TCP1 is a subunit of the cytosolic chaperone T-complex protein-1 ring complex that participates in protein folding and regulates the expression of multiple signaling proteins and cytoskeletal components in cells [26]. In a previous study on hepatocellular carcinoma, the downregulation of TCP1 significantly reduced the expression of Wnt7b and β-catenin [26]. Moreover, the expression of CCT-3 has been shown to be a molecular chaperone protein of TCP1 and is associated with the Wnt signaling pathway [27]. In addition, a previous study illustrated that the upregulation of CCT-3 activated the Wnt/β-catenin signaling pathway, leading to the induction of breast cancer cell proliferation [28].

PSMC1 is an ATPase belonging to the triple-A family of ATPases that forms an essential component of the 19S proteasome [29]. The existing literature review suggests a close relationship between the expression of PSMC1 and PSMC6 [30,31]. In addition, the correlation analysis of a previous study indicated that genes associated with PSMC6 are highly enriched in Wnt signaling pathways, illustrating that PSMC1 can also be associated with Wnt signaling [31].

Cell division cycle 42 (CDC42), a member of the Rho GTPase family regulates cytoskeletal reorganization in various ways [32]. Although CDC42SE2 could not be validated in the current study, a previous study confirmed the importance of CDC42 in bone metabolism and bone deterioration [33,34]. In addition, CDC42 is closely correlated with immunity and inflammation [35]. Osteoclastogenesis and bone resorption can be suppressed by inhibiting CDC42 activity [36]. A previous study on nerve damage indicated that CDC42 regulated Schwann cell migration and proliferation via both canonical and non-canonical Wnt signaling pathways [37]. This finding suggests that CDC42 is a valuable target, which should be explored in further studies.

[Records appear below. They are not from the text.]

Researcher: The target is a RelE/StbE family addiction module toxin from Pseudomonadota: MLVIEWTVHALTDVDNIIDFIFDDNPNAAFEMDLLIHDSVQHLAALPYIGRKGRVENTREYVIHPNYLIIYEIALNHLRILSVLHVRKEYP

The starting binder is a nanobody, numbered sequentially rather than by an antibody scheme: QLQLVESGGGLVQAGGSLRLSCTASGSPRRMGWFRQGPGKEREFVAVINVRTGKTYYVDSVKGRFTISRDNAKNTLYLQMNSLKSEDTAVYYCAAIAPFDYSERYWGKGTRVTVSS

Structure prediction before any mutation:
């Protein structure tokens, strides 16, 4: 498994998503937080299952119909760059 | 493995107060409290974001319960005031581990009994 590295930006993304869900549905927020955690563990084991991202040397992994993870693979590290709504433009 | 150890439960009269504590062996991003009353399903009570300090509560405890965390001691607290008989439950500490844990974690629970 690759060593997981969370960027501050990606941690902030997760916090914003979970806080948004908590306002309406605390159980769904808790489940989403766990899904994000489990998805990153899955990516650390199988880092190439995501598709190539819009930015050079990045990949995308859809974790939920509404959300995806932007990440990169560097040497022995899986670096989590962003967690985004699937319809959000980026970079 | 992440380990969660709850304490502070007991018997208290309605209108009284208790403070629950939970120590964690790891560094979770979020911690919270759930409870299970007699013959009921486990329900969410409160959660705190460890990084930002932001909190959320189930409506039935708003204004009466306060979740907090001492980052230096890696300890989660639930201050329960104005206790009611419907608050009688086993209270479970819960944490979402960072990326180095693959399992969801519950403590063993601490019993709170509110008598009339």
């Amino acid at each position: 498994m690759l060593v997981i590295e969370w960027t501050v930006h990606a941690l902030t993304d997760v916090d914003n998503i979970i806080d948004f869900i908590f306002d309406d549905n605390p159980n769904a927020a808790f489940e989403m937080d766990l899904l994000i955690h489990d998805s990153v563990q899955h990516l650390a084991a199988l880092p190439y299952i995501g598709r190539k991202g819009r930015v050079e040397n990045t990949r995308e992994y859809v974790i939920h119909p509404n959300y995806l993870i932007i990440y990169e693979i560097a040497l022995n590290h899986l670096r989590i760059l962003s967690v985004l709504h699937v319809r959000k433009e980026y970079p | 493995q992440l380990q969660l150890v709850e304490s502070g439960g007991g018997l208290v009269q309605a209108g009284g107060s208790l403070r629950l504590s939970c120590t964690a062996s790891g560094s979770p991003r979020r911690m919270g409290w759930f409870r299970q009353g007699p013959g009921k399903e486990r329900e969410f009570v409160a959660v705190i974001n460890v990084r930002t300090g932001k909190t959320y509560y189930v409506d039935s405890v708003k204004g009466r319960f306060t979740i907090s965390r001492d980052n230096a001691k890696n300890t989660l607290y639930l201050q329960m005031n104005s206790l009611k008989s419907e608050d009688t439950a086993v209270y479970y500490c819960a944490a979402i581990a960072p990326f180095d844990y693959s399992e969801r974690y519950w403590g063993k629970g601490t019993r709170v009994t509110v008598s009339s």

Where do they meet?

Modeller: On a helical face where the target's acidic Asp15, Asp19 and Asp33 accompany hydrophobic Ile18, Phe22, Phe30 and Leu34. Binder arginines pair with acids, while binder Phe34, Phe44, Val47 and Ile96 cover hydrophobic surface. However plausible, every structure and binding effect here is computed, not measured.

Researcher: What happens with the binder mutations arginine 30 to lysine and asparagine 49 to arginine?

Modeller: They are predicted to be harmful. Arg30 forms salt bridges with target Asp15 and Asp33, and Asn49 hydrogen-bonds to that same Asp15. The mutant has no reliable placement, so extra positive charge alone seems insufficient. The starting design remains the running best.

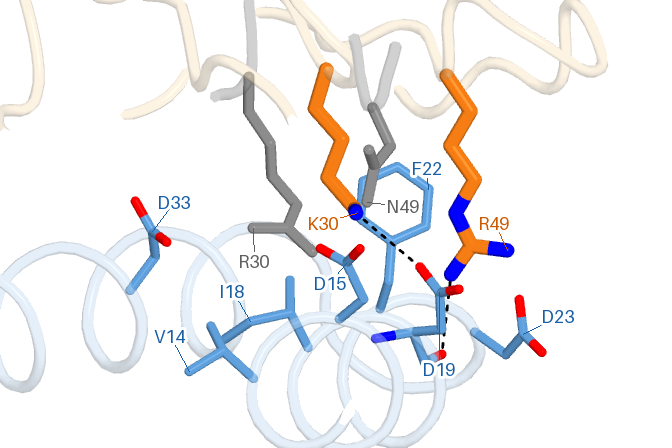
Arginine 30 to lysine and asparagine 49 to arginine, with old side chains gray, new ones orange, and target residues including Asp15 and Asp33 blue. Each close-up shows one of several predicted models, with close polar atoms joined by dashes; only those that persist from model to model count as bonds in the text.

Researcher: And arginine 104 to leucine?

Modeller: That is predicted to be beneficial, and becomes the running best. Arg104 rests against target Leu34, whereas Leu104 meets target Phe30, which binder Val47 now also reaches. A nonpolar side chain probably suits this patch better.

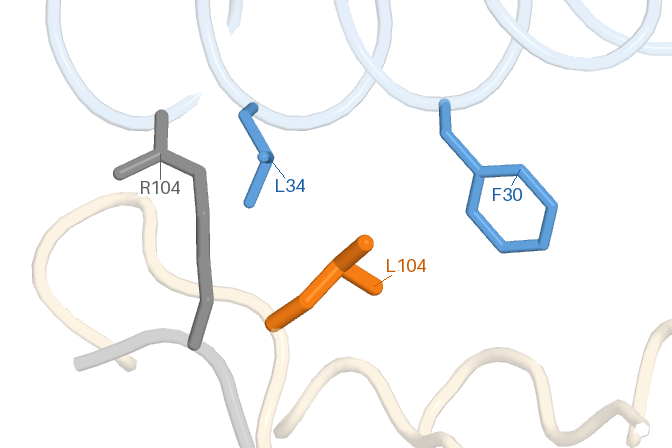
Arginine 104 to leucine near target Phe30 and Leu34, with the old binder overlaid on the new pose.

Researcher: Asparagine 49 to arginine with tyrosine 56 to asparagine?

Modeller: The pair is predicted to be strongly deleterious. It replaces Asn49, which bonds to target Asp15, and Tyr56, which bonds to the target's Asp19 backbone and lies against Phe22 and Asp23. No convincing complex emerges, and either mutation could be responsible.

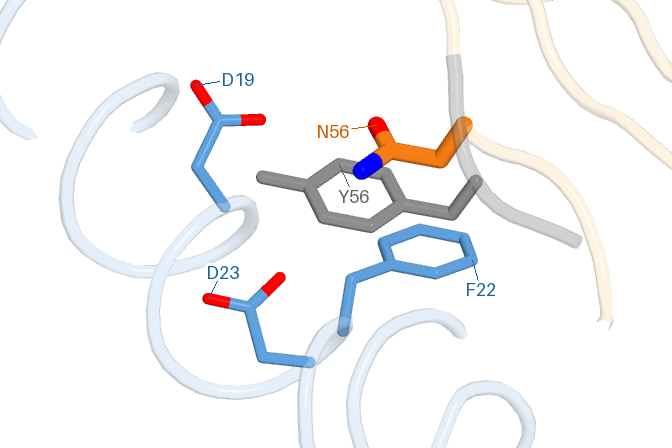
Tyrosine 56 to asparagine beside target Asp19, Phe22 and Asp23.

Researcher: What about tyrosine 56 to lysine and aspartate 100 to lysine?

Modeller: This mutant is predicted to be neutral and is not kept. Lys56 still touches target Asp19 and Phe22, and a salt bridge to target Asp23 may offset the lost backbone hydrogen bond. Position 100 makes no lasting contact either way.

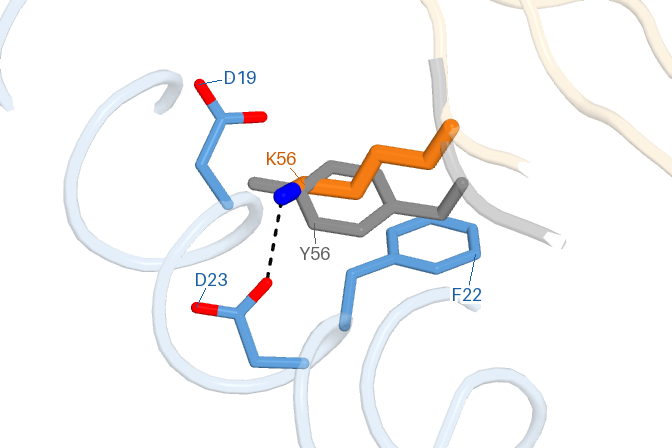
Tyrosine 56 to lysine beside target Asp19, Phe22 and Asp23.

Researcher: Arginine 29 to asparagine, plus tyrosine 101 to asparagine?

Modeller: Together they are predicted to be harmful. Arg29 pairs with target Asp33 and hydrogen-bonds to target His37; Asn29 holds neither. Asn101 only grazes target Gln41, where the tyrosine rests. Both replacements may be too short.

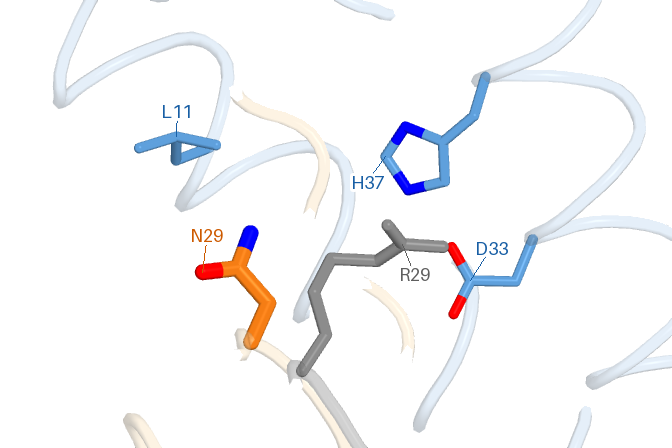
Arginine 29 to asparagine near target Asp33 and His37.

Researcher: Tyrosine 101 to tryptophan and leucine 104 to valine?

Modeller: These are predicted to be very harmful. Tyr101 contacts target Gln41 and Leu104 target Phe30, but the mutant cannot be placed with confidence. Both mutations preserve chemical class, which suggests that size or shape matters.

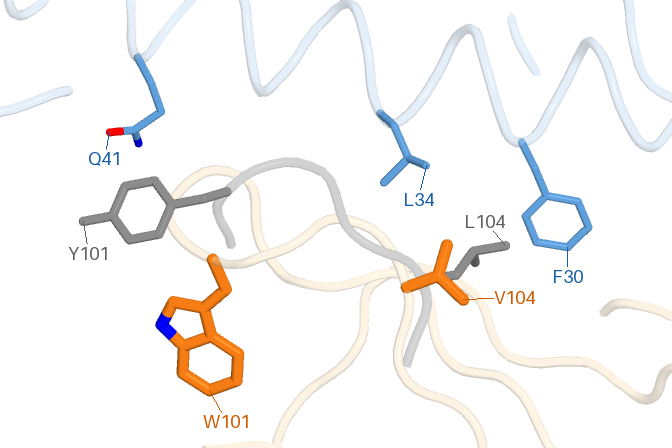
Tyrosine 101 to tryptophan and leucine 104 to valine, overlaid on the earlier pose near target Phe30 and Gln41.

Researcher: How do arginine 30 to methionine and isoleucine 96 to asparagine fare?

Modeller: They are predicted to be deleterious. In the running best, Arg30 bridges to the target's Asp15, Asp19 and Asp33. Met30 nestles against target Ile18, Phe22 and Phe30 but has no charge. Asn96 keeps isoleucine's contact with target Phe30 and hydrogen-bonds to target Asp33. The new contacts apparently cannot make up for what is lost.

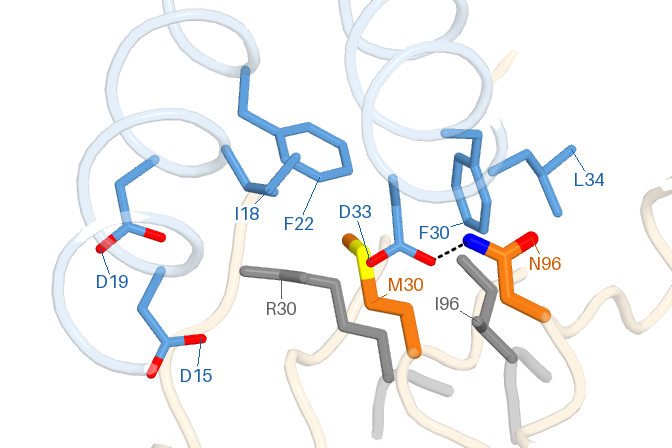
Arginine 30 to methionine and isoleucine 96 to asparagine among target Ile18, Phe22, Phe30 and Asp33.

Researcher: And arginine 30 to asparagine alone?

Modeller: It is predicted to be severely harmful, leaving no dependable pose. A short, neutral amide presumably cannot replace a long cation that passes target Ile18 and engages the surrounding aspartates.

It is conceivable that these key genes may mediate the progression of HO during AS through Wnt signaling. Further experimental validation is required for the better elucidation of this association.

Two main reasons that attributed to the use of MSCs for experimental validation are: Firstly, MSCs are identified as important participants in the pathogenesis of various rheumatic diseases [38,39]. Secondly, osteoblasts, which are differentiated MSCs, play significant roles during bone formation [40]. Previous studies indicate that MSCs are involved in HO progression [10], notably during AS [7,8,41]. Yu et al. suggested that MSCs play a key role in chondrocyte proliferation, hypertrophy, calcification, and osteoblasts differentiation during AS-induced HO [3]. In the current study, the low expression of TCP1 was observed in both MSCs and the nuclei of fibrochondrocytes of ligament samples. These findings validate to an extent, the potential role of TCP1 in HO inhibition.

However, this study is not completely devoid of shortcomings. Although molecular experiments preliminarily validate the findings in the present study, a larger sample size, more detailed clinical data, and functional studies of key genes are necessary. Additionally, the expression of key genes is subjected to change due to inflammatory microenvironments, different cell types, differentiation directions, and durations. Hence, further elucidation of the specific roles of these key genes would support the present findings and help understand the etiology of HO progression in AS in future studies.

Conclusions

This study adopts a novel approach of investigating AS-related HO by constructing co-expression networks for identifying key modules and genes involved in pathogenesis. One key module and two genes are reported to be crucial components in the molecular mechanism of AS-related HO. The low expression levels of TCP1 and PSMC1 gene in AS patients may result in the formation of HO directly or indirectly. This finding can direct future investigations on AS-related HO and the treatment of abnormal osteogenesis. Further experimental validation of these key genes is needed for better comprehension of the molecular mechanisms underlying AS-related HO.